Because Wadjda is a funny, romantic story hiding its political edge. It subverts the western fallacy that womanhood in traditionalist Islamic countries must always be miserable, while never soft-pedalling in its push for reform. Religion is part and parcel of the restrictions on Wadjda's daily life, but she's learned to use the system to get what she wants. A Qur'an reading competition at school offers her the chance to win the money for the bike. So she acts the model student and gets her head in the book. The real reason for her new-found interest in devout study is kept secret.
Wadjda is a film about working for change under the radar, with small victories. Al-Mansour had to a make sacrifices to get the film made. In the more conservative neighbourhoods of Riyadh she directed scenes from inside a van, for fear of sparking protests. Some have questioned how restrictions like this can provoke anything but fury. But this film shows that there are subtle ways to attack injustice. Wadjda's response when faced with the outrage of her teacher is to sigh. The older woman is enforcing men's rules, which – for Wadjda – are to be shouldered only if they can't be shrugged off. There's no out-and-out polemic against Saudi society. It's the everyday nature of Wadjda's frustration that gets to you.

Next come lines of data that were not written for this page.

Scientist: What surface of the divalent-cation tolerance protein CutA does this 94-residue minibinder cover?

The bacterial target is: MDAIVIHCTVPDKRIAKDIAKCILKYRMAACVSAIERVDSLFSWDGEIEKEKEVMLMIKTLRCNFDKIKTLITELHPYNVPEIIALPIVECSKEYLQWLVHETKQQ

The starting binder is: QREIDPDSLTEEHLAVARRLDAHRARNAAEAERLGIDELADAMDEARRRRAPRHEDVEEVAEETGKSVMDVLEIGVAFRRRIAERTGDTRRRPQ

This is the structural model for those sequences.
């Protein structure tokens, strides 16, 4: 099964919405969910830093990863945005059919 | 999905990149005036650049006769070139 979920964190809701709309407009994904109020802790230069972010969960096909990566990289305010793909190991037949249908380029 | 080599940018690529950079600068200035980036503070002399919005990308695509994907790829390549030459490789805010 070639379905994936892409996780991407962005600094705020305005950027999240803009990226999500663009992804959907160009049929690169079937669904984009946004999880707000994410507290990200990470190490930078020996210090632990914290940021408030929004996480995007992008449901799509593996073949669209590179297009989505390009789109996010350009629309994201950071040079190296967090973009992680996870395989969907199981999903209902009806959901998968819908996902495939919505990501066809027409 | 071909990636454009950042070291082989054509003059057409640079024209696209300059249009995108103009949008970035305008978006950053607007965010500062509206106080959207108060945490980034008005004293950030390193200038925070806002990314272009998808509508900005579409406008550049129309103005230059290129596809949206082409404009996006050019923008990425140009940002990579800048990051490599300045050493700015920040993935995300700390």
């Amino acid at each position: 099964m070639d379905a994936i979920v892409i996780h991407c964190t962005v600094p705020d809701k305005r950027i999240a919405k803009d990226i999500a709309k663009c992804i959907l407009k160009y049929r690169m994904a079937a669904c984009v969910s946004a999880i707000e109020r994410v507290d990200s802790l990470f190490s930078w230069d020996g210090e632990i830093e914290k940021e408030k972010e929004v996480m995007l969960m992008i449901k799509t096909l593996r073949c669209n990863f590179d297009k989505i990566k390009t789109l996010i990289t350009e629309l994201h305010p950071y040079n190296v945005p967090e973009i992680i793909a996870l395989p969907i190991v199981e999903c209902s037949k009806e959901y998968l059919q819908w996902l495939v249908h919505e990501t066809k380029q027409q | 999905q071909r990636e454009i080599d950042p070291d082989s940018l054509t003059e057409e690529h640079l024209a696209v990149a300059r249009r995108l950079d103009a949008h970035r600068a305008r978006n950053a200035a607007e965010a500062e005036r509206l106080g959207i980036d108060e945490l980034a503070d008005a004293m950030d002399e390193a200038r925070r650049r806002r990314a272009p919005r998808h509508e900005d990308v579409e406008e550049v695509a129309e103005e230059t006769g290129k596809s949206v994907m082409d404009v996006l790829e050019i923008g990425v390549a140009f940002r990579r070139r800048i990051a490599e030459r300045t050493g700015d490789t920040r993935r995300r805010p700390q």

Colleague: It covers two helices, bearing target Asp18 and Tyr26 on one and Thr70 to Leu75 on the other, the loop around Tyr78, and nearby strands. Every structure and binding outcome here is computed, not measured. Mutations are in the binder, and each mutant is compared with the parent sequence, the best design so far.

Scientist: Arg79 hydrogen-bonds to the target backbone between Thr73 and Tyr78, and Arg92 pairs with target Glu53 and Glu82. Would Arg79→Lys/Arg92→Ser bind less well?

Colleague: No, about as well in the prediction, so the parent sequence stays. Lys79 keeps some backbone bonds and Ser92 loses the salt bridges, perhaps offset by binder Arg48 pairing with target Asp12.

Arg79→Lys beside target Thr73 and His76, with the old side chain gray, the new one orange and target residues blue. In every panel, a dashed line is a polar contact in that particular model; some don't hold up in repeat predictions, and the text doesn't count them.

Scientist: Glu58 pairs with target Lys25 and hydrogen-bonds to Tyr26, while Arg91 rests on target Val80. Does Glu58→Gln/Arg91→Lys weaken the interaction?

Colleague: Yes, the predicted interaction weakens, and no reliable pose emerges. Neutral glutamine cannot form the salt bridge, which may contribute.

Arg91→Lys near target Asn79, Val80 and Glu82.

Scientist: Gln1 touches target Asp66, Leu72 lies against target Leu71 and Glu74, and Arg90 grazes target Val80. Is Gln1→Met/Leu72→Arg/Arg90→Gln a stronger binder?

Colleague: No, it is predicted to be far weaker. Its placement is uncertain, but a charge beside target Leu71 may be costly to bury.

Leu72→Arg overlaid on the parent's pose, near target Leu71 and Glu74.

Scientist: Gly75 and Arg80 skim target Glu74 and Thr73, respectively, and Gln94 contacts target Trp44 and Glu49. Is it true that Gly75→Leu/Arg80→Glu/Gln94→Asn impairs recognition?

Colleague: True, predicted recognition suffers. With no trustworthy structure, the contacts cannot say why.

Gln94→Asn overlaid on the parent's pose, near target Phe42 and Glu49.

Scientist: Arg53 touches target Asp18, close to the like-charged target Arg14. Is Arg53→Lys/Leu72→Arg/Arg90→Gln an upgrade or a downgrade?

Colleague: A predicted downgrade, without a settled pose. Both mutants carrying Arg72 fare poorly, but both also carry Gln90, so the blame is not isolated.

Al-Mansour has described Saudi Arabia as a "moving society" – a male-dominated country that is slowing coming around to the need for change. She is necessarily idealistic – her criticism of her country is delivered inside a love letter to her people and to custom. And her method seems to work. The film's nomination as Saudi Arabia's Oscar contender is an implicit nod of approval from the country's mainstream. Al-Mansour, like Wadjda, walks the line between what she wants and what she can get away with.